◆ WHAT THE EXERCISE ASKS
Below are records with pictures. Reproduce exactly the lines from the line with "Advisor: It ranks far worse" to the line with "User: And A66P at the same position?", inclusive, and leave each picture out.

BEGIN EXERCISE DATA

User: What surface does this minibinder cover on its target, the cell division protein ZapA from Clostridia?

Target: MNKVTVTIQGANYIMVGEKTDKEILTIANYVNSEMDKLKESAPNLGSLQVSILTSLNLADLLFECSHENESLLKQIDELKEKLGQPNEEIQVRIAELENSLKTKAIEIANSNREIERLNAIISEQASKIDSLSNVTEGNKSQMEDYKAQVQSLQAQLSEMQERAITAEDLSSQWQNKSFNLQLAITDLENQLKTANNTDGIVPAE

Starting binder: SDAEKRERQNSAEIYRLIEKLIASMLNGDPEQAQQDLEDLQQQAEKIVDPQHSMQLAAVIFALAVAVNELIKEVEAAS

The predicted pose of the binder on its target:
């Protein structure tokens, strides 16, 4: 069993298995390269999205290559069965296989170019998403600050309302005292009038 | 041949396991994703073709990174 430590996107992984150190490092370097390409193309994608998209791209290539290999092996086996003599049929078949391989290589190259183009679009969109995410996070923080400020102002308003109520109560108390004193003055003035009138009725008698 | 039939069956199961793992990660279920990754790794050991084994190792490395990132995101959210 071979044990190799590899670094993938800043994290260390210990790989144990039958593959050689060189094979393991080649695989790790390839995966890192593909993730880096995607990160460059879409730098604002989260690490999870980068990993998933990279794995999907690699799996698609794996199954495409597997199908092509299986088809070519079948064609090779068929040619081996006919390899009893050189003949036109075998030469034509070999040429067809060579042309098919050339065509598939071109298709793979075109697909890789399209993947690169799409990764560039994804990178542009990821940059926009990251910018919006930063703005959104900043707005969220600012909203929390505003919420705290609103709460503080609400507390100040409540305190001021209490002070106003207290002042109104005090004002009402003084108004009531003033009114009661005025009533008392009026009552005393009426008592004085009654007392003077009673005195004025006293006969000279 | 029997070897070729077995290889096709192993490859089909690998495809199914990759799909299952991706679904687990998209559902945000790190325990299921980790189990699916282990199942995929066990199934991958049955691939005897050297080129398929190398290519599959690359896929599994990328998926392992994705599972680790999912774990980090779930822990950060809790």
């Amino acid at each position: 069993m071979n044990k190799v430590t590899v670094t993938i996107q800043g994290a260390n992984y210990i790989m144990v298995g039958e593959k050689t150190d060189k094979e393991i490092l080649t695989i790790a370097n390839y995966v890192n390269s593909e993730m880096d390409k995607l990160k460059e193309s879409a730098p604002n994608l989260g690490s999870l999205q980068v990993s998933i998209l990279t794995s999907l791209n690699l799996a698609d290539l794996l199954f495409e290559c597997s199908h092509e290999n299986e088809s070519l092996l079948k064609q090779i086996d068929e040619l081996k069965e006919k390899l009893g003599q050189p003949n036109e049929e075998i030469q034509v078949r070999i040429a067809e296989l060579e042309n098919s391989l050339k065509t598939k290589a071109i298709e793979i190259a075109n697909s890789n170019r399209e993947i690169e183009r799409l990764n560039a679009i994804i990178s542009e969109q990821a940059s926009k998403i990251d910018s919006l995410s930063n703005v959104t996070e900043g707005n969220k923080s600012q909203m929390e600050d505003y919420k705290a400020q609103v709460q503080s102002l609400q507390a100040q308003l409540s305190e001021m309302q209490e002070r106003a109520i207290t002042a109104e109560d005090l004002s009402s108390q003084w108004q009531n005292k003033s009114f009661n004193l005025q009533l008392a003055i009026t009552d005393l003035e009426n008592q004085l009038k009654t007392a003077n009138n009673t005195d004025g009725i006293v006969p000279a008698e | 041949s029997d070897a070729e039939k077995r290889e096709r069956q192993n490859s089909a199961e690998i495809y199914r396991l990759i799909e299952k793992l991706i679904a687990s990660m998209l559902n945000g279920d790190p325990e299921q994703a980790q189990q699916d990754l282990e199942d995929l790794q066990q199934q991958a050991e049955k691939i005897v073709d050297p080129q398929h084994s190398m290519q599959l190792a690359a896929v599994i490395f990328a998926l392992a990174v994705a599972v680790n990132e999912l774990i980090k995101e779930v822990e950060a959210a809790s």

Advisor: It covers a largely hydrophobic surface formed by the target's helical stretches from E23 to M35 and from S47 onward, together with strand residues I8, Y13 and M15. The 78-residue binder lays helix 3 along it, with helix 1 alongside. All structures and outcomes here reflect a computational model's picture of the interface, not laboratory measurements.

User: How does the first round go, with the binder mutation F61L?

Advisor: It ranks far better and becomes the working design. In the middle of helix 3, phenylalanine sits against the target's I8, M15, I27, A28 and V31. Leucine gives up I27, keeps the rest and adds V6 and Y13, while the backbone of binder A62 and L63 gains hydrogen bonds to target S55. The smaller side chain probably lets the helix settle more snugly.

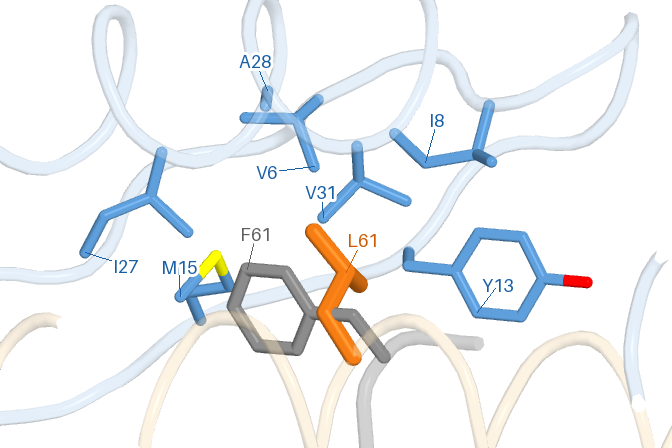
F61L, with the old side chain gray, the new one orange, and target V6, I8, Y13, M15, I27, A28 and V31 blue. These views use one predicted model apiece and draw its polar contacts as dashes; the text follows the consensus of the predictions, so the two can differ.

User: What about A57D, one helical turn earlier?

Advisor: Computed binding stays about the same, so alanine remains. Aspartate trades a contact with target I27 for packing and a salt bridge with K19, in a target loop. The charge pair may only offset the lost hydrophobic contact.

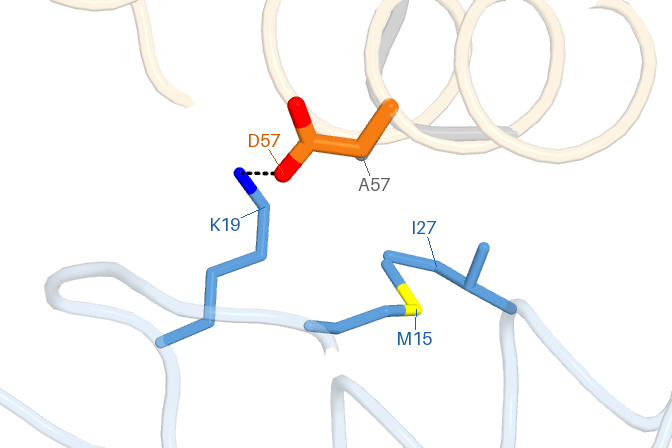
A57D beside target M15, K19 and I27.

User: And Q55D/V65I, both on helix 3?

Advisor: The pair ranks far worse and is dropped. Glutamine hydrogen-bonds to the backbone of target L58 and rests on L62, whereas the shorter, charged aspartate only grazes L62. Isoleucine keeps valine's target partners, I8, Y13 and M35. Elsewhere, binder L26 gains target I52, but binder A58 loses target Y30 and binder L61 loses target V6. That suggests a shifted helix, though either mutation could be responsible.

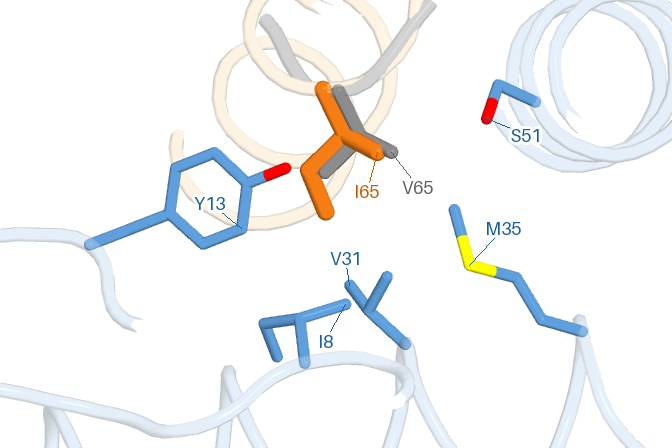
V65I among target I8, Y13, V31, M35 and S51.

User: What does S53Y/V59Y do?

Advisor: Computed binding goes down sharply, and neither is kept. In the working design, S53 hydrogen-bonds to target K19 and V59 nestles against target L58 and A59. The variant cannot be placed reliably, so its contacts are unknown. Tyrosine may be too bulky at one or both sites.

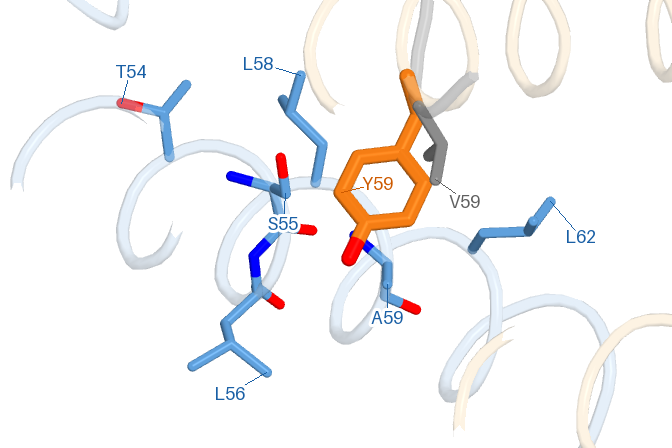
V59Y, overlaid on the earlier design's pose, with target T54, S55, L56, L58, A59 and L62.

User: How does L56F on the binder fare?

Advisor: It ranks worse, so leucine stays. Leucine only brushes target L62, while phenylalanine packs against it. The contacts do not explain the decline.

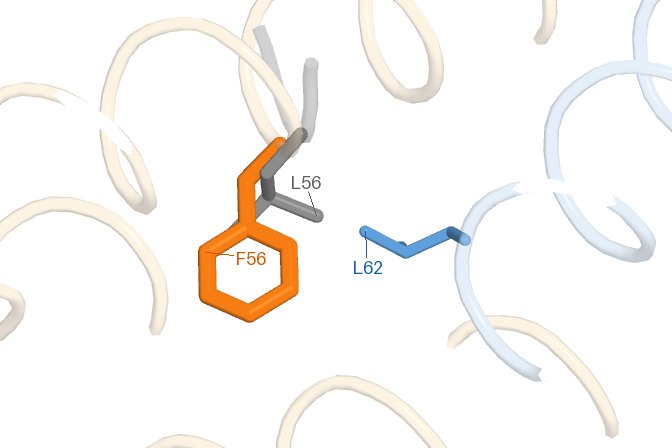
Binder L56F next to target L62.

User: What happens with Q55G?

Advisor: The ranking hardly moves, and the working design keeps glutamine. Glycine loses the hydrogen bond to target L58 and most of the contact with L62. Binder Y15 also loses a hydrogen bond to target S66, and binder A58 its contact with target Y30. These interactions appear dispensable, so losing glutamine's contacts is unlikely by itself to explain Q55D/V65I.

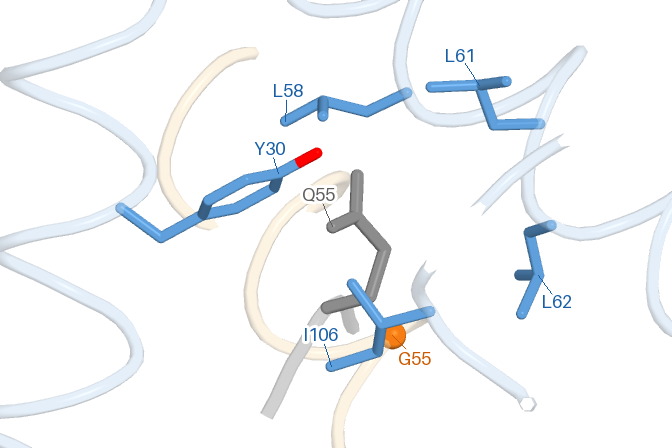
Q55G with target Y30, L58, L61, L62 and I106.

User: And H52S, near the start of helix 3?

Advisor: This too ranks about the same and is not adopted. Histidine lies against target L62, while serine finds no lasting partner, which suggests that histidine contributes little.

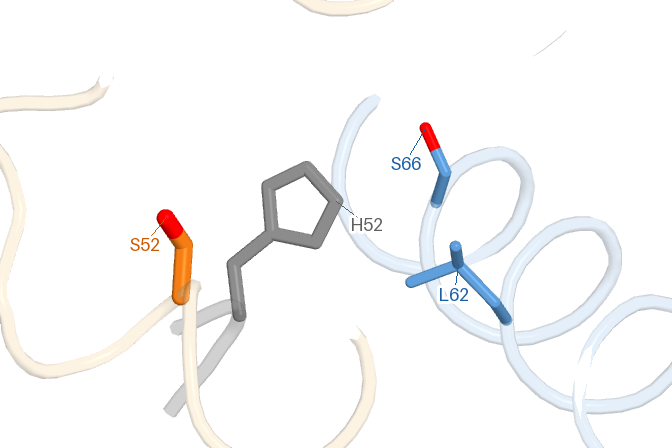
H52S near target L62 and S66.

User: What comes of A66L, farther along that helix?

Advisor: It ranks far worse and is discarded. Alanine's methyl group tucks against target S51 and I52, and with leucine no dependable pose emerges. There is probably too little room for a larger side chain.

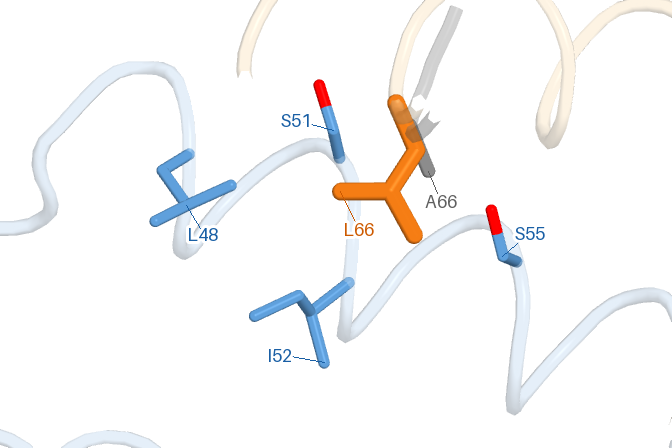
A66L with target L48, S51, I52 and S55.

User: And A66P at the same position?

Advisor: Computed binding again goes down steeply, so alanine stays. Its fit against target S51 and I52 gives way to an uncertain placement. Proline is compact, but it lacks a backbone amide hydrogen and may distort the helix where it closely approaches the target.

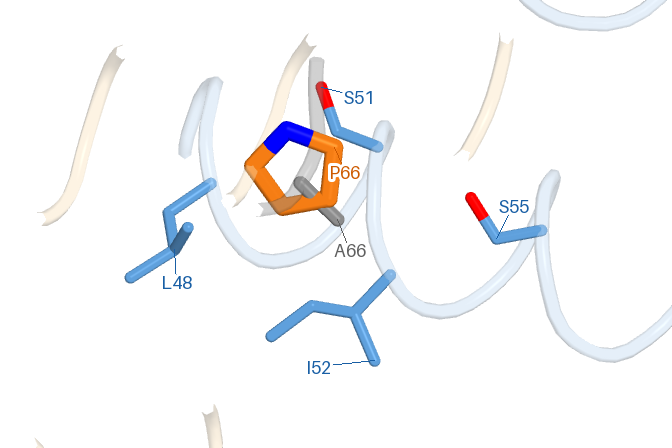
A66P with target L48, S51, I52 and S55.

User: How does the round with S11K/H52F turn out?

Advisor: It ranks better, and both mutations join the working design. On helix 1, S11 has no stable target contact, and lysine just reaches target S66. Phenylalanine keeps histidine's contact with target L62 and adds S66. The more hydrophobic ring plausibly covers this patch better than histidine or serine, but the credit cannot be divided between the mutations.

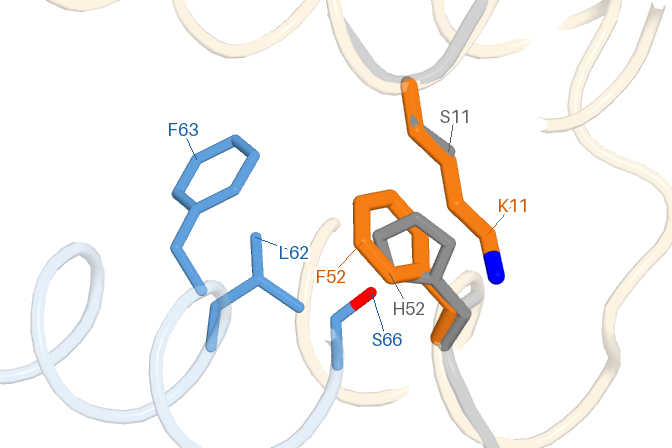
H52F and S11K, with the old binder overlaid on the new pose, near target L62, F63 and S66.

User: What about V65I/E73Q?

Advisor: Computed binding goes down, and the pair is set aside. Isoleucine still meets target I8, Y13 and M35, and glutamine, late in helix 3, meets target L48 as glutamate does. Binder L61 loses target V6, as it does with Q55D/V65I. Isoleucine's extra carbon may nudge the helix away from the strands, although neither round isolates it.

END EXERCISE DATA

◆ OUTPUT
Advisor: It ranks far worse and is discarded. Alanine's methyl group tucks against target S51 and I52, and with leucine no dependable pose emerges. There is probably too little room for a larger side chain.

A66L with target L48, S51, I52 and S55.

User: And A66P at the same position?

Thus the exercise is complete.